On 3 April Parliament passed the Self-Denying Ordinance, which made it illegal for any member of the Commons or Lords to hold an army command. The principal motive was to expel Essex and Manchester from the army.  On 2 April they resigned their commands. Cromwell also offered to resign but was allowed exemption. In June he was appointed Lieutenant-General.



The significance of the New Model Army

Samuel Cooper's portrait of
Oliver Cromwell (1599-1658)
It is possible to exaggerate the importance of the New Model Army; it was made up of men from the existing parliamentary armies, and it contained a proportion of unwilling conscripts. Even at full strength it accounted for less than half the men under arms in England. However, it offered regular pay, supported by fixed taxes on the counties. It was the first English army to wear uniform: red coats faced with blue (Fairfax’s colour) and grey breeches.  It contained a larger proportion of ideologically committed soldiers and officers than any other army that had taken the field.  It was also led by commanders with a good sense of strategy - they never engaged with the enemy unless their own forces were much greater in number. Although it was led by 'gentlemen', it was more meritocratic than any previous army.

Cromwell said 

'I had rather have a plain russet-coated captain that knows what he fights for and loves what he knows, than that which you call a gentleman and is nothing else.'
On 14 June 1645 the New Model Army won its famous victory at Naseby, near Market Harborough, a battle that has been described as the most important on English soil since Hastings.

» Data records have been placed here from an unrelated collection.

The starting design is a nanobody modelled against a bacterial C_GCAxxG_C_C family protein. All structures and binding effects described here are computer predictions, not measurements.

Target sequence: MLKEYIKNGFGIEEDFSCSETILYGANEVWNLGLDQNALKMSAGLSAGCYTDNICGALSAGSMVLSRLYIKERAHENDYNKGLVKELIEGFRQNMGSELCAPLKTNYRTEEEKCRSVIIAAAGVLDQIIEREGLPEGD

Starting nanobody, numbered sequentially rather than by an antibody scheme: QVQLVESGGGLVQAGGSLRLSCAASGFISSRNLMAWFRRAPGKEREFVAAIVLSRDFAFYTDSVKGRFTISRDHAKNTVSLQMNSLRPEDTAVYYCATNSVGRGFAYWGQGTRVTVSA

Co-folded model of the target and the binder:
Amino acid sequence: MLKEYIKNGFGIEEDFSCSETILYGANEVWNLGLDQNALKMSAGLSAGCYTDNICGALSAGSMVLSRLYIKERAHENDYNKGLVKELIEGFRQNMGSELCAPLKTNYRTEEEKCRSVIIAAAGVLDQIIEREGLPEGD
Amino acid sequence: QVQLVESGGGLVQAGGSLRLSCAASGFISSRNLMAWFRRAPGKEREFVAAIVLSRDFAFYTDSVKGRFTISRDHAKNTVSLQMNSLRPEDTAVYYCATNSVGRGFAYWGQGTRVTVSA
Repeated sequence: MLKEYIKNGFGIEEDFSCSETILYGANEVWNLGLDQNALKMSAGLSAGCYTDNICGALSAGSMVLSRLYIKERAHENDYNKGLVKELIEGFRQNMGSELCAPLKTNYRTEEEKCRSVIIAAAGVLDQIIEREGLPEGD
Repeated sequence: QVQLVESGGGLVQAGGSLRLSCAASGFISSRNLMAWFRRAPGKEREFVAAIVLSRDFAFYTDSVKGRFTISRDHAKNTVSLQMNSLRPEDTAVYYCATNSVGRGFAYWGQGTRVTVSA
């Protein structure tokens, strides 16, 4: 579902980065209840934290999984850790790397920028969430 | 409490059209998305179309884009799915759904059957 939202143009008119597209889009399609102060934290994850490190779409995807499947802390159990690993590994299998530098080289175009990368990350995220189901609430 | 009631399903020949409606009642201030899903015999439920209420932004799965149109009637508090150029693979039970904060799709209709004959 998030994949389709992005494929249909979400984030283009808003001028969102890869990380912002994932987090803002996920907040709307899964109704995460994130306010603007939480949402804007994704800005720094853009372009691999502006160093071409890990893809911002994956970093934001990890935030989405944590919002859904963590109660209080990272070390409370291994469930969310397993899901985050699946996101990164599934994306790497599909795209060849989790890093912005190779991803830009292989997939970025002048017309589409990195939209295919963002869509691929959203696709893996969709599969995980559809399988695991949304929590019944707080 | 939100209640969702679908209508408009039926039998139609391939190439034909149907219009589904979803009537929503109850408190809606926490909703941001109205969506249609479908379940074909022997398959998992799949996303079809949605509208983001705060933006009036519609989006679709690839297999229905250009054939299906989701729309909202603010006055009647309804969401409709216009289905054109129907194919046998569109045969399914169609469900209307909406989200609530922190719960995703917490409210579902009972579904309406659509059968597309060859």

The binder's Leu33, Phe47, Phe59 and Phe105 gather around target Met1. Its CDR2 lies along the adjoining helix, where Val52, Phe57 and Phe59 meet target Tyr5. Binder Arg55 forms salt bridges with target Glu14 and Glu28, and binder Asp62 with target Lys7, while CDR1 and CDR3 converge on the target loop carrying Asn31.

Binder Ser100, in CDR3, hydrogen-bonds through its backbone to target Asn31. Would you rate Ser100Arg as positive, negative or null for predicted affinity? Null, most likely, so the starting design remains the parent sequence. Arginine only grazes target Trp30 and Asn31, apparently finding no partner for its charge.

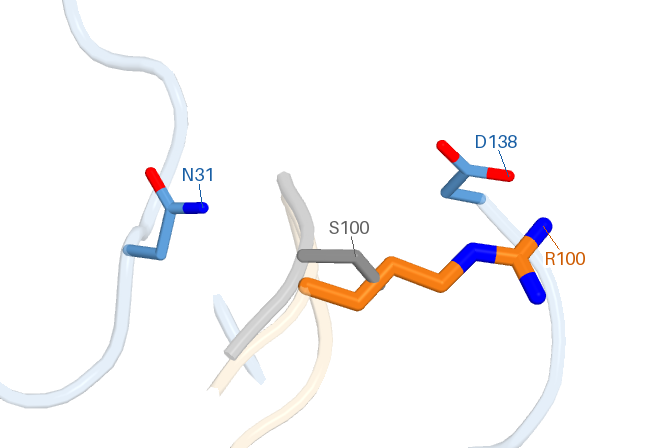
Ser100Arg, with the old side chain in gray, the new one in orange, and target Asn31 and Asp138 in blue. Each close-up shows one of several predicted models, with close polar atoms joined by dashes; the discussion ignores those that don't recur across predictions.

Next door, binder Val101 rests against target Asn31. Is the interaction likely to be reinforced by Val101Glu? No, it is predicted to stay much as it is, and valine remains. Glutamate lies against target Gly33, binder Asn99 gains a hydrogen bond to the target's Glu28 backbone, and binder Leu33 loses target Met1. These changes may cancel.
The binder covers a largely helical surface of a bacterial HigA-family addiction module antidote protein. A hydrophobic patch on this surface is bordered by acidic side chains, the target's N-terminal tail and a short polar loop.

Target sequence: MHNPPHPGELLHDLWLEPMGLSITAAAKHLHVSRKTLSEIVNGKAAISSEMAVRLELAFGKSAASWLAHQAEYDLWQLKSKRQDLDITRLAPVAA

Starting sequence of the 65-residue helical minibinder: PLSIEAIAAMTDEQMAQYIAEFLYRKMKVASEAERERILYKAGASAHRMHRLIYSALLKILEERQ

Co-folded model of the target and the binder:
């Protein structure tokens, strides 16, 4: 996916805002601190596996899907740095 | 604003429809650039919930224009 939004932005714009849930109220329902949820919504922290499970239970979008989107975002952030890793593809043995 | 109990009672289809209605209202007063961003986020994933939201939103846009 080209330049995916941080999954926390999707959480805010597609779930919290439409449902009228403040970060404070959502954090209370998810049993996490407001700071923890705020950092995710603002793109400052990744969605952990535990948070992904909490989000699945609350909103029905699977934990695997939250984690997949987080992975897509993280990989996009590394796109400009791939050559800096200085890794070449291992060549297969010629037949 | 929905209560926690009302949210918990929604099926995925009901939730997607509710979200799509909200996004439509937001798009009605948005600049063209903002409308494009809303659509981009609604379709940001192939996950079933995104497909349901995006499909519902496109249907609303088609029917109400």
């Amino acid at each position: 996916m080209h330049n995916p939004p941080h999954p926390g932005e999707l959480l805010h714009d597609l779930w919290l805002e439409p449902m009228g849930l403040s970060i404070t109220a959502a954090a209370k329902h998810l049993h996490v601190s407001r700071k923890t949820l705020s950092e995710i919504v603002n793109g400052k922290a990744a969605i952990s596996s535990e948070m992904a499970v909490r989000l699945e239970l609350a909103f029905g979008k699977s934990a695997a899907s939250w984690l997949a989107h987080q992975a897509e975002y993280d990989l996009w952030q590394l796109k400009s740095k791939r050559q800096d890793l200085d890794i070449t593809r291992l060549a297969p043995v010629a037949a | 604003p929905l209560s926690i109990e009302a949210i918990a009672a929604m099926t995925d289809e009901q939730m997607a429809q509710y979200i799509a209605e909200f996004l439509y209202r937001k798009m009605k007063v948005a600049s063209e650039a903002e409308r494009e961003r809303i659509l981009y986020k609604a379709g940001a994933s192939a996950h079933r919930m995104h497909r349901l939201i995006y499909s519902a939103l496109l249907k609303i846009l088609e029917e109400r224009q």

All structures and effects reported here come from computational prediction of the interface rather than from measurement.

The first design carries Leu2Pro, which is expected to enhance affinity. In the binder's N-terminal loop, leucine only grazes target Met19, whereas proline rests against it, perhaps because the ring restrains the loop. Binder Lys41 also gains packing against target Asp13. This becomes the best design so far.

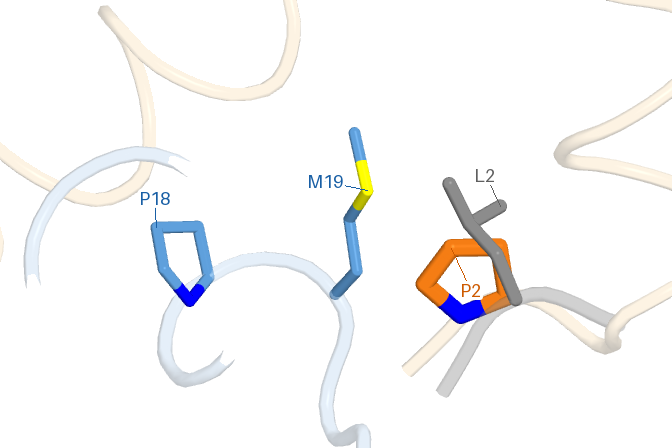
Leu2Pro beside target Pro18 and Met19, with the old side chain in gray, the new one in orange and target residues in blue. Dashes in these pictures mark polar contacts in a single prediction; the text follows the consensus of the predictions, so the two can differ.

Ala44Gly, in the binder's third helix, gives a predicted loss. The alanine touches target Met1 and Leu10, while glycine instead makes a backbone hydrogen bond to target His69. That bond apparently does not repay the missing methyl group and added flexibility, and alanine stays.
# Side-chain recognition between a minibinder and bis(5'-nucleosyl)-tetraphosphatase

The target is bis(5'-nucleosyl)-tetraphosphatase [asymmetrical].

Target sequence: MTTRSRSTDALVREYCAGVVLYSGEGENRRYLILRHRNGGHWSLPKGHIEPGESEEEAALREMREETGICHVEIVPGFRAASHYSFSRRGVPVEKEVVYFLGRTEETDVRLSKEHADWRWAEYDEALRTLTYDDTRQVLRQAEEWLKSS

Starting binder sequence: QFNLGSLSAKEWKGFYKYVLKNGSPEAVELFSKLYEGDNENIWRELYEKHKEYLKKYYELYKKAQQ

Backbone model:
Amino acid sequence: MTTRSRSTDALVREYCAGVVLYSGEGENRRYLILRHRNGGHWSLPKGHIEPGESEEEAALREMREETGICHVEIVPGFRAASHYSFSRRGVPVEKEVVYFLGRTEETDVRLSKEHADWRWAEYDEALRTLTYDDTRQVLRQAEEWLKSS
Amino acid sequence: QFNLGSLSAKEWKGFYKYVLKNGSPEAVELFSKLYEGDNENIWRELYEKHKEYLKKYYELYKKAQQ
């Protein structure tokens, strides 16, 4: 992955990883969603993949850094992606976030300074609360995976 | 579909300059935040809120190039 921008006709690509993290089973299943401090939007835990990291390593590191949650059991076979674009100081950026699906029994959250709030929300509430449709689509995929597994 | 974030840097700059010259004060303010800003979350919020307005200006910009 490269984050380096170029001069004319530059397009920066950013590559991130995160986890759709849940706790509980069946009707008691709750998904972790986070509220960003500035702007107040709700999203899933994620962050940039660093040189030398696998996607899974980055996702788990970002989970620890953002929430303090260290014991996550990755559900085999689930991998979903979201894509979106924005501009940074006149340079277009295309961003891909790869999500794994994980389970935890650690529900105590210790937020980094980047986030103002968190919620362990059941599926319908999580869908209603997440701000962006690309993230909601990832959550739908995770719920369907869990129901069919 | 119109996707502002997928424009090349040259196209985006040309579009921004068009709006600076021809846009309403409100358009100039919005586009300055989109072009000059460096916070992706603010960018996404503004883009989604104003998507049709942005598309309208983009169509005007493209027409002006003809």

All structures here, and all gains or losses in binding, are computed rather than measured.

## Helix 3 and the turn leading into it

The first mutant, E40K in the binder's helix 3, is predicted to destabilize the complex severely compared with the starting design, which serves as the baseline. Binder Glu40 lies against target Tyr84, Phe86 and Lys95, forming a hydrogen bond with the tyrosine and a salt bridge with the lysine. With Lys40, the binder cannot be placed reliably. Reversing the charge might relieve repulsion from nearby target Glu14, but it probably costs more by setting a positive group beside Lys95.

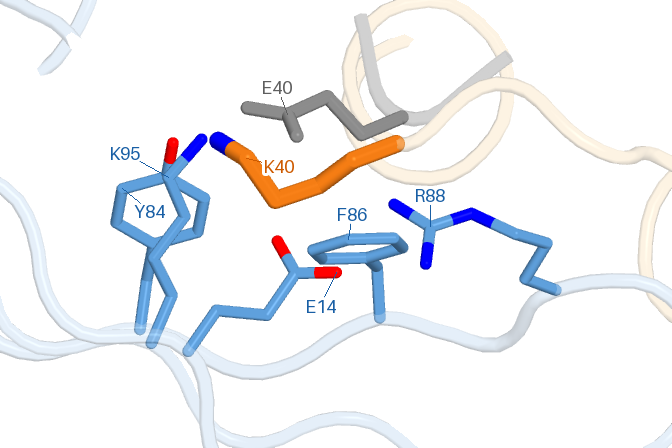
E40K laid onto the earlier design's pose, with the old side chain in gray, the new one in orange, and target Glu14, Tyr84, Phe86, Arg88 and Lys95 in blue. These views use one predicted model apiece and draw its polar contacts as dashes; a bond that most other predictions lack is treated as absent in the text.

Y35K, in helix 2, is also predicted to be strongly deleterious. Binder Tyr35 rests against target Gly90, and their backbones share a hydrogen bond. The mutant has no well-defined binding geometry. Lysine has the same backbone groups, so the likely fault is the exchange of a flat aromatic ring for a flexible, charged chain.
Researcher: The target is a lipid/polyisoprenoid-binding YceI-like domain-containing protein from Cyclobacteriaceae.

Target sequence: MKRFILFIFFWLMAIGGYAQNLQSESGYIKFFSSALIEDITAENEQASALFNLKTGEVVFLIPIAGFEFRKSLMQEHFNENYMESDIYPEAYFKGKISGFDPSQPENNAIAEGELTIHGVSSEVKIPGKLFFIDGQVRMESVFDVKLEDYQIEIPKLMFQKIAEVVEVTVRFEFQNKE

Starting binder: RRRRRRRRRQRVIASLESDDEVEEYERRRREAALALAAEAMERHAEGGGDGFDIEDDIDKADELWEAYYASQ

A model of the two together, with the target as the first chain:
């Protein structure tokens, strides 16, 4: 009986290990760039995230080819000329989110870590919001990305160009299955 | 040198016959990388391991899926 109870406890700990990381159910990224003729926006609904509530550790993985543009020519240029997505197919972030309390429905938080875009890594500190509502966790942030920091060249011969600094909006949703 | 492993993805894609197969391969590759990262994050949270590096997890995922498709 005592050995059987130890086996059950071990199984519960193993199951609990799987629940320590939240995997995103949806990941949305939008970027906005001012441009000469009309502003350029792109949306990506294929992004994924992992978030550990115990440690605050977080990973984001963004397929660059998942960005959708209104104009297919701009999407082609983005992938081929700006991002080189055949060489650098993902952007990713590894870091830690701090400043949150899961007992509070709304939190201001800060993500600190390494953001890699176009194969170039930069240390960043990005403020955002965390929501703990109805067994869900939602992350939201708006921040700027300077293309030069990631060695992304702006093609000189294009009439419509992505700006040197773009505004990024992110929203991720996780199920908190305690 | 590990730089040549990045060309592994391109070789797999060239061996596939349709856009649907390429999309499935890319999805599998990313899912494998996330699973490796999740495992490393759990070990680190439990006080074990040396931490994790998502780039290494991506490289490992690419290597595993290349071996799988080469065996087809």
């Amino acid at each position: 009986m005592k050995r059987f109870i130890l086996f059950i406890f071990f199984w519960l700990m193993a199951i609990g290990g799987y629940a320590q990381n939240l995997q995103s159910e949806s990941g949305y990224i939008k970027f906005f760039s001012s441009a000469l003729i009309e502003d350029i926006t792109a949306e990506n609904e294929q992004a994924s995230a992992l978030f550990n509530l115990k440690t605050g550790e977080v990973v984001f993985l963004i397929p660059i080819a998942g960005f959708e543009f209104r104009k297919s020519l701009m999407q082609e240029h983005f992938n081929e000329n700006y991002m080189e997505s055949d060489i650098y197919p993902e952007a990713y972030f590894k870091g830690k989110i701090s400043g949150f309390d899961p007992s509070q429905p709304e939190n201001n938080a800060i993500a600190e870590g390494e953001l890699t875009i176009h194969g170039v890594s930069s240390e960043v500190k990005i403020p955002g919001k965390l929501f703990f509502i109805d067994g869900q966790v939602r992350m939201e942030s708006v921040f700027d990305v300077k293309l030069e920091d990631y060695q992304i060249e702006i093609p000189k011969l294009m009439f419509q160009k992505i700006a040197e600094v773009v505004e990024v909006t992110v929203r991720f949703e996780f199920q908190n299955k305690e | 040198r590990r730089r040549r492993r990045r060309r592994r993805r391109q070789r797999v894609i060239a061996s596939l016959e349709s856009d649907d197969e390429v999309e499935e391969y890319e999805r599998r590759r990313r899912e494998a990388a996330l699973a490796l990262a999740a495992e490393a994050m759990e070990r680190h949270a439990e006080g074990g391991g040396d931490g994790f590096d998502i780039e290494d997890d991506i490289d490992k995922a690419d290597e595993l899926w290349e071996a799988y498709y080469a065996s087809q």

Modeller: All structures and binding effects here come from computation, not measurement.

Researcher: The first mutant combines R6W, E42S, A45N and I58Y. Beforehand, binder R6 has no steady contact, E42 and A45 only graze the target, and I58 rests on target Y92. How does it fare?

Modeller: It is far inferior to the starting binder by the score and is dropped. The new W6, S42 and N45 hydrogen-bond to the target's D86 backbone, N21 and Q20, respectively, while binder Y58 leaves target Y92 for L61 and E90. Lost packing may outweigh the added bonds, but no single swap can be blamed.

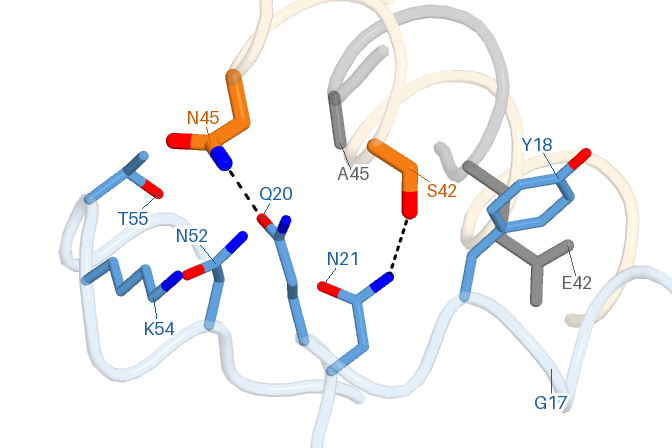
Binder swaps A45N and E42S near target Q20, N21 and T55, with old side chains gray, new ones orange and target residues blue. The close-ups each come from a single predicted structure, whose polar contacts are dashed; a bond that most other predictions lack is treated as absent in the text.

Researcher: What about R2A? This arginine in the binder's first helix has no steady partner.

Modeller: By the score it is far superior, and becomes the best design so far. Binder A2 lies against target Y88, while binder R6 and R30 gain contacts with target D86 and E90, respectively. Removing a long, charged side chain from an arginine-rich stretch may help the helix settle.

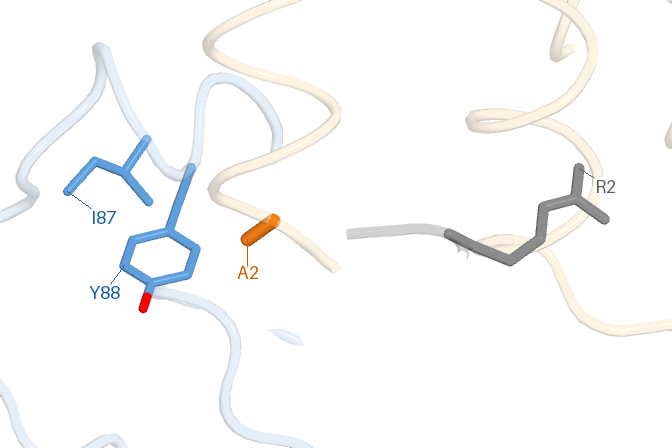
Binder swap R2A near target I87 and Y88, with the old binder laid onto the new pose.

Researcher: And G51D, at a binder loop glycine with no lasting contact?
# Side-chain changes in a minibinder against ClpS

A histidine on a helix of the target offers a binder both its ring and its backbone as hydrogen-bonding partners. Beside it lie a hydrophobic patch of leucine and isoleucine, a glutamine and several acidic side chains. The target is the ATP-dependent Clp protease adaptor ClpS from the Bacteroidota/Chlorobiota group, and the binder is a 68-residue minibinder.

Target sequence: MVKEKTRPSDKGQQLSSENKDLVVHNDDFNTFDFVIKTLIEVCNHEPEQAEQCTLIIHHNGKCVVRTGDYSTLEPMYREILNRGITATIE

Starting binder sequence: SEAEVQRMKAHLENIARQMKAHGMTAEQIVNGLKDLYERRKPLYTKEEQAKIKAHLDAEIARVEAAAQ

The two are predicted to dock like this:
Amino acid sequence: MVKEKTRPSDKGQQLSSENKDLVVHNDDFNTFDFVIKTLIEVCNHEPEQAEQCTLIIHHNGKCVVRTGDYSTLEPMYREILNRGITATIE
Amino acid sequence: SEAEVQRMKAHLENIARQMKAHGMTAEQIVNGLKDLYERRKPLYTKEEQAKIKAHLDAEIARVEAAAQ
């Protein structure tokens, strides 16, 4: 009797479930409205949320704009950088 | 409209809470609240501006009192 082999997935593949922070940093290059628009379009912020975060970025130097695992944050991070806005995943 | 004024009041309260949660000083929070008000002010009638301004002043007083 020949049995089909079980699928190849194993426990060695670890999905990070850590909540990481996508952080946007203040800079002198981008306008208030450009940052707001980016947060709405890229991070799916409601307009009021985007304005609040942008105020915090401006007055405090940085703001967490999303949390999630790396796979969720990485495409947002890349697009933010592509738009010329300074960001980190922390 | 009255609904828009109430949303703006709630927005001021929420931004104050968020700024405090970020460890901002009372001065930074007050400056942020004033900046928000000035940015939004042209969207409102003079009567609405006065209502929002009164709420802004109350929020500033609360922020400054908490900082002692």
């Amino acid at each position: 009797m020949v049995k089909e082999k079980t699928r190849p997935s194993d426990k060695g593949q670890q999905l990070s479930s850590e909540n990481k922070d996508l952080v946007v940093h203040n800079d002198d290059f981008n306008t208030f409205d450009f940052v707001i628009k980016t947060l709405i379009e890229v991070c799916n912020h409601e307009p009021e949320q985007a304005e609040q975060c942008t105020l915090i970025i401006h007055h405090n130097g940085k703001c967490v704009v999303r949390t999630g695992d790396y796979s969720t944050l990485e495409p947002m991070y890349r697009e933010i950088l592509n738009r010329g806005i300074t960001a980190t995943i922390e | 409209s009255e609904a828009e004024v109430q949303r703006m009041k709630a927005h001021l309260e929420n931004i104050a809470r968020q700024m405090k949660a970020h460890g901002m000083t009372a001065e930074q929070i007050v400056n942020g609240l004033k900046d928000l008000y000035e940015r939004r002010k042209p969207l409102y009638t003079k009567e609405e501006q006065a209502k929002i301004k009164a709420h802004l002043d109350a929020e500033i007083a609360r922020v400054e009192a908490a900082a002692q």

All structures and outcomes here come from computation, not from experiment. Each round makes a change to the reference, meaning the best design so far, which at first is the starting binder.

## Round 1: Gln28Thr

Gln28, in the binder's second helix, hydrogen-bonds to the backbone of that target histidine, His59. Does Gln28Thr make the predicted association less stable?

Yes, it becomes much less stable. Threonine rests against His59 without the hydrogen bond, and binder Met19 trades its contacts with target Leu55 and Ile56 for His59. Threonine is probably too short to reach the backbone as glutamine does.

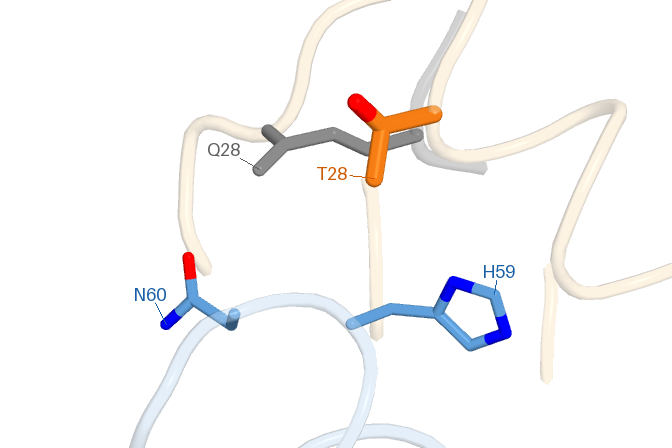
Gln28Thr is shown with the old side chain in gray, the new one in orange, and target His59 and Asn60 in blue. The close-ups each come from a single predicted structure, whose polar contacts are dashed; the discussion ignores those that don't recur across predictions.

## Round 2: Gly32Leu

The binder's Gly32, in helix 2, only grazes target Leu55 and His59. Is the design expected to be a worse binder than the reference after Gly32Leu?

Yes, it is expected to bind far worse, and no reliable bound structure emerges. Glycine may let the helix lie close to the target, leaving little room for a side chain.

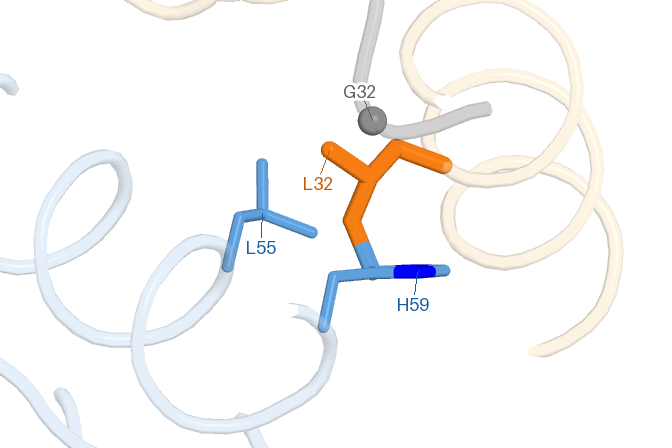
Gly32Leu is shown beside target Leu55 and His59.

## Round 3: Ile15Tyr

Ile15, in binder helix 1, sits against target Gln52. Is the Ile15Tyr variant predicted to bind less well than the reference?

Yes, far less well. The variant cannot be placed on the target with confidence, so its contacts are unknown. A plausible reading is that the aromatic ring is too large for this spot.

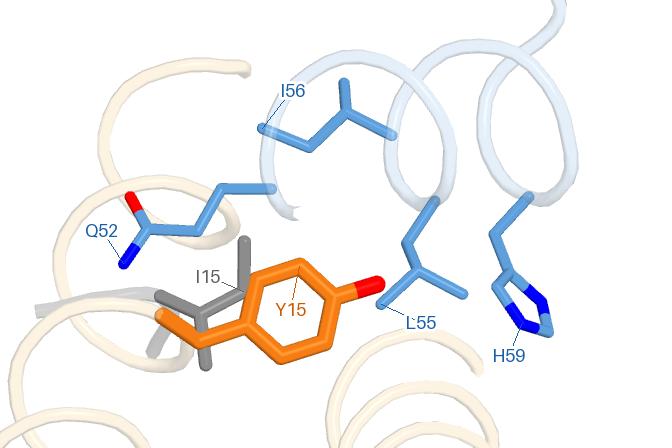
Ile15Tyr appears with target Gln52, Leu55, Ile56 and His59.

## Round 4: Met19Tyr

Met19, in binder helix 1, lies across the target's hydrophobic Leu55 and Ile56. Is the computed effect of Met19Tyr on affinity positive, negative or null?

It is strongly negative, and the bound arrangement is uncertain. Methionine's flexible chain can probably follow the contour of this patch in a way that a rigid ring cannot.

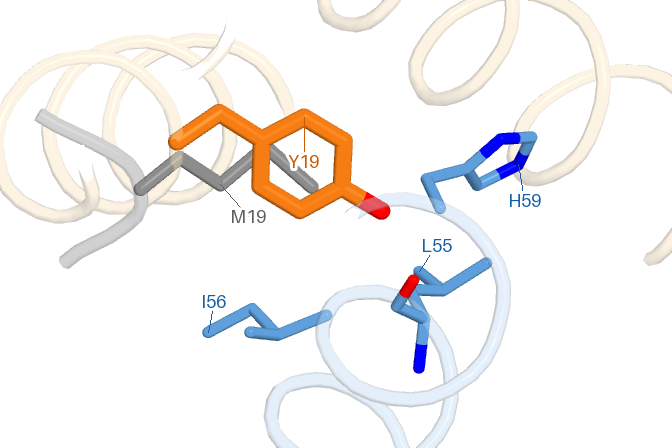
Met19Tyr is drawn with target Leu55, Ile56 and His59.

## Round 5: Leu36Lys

Less that three hours after it began the king was in flight, his infantry was scattered, his guns destroyed, and his treasure and baggage-train taken. 1,000 royalists were killed, but the New Model Army lost no more than 200. It had become a confident, disciplined fighting force. 


The end of the war

Naseby was followed up by further parliamentary victories in both England and Scotland. On 5 May 1646 Charles gave himself up to the astonished Scots at Southwell near Newark. However, he had great hopes of being able to pay on Parliament’s divisions. On 24 June Oxford surrendered and the first Civil War was over. 

On 23 March, 1646, Sir Jacob Astley and his force of 3,000 men had been defeated at Stow-on-the-Wold. He told his captors, 

‘You have done your work, boys, you may now go play if you will not fall out among yourselves.’  
His words were prophetic. Had the English fought simply to give victory to the Scots? And now that the war was over, what was to be done with the Army?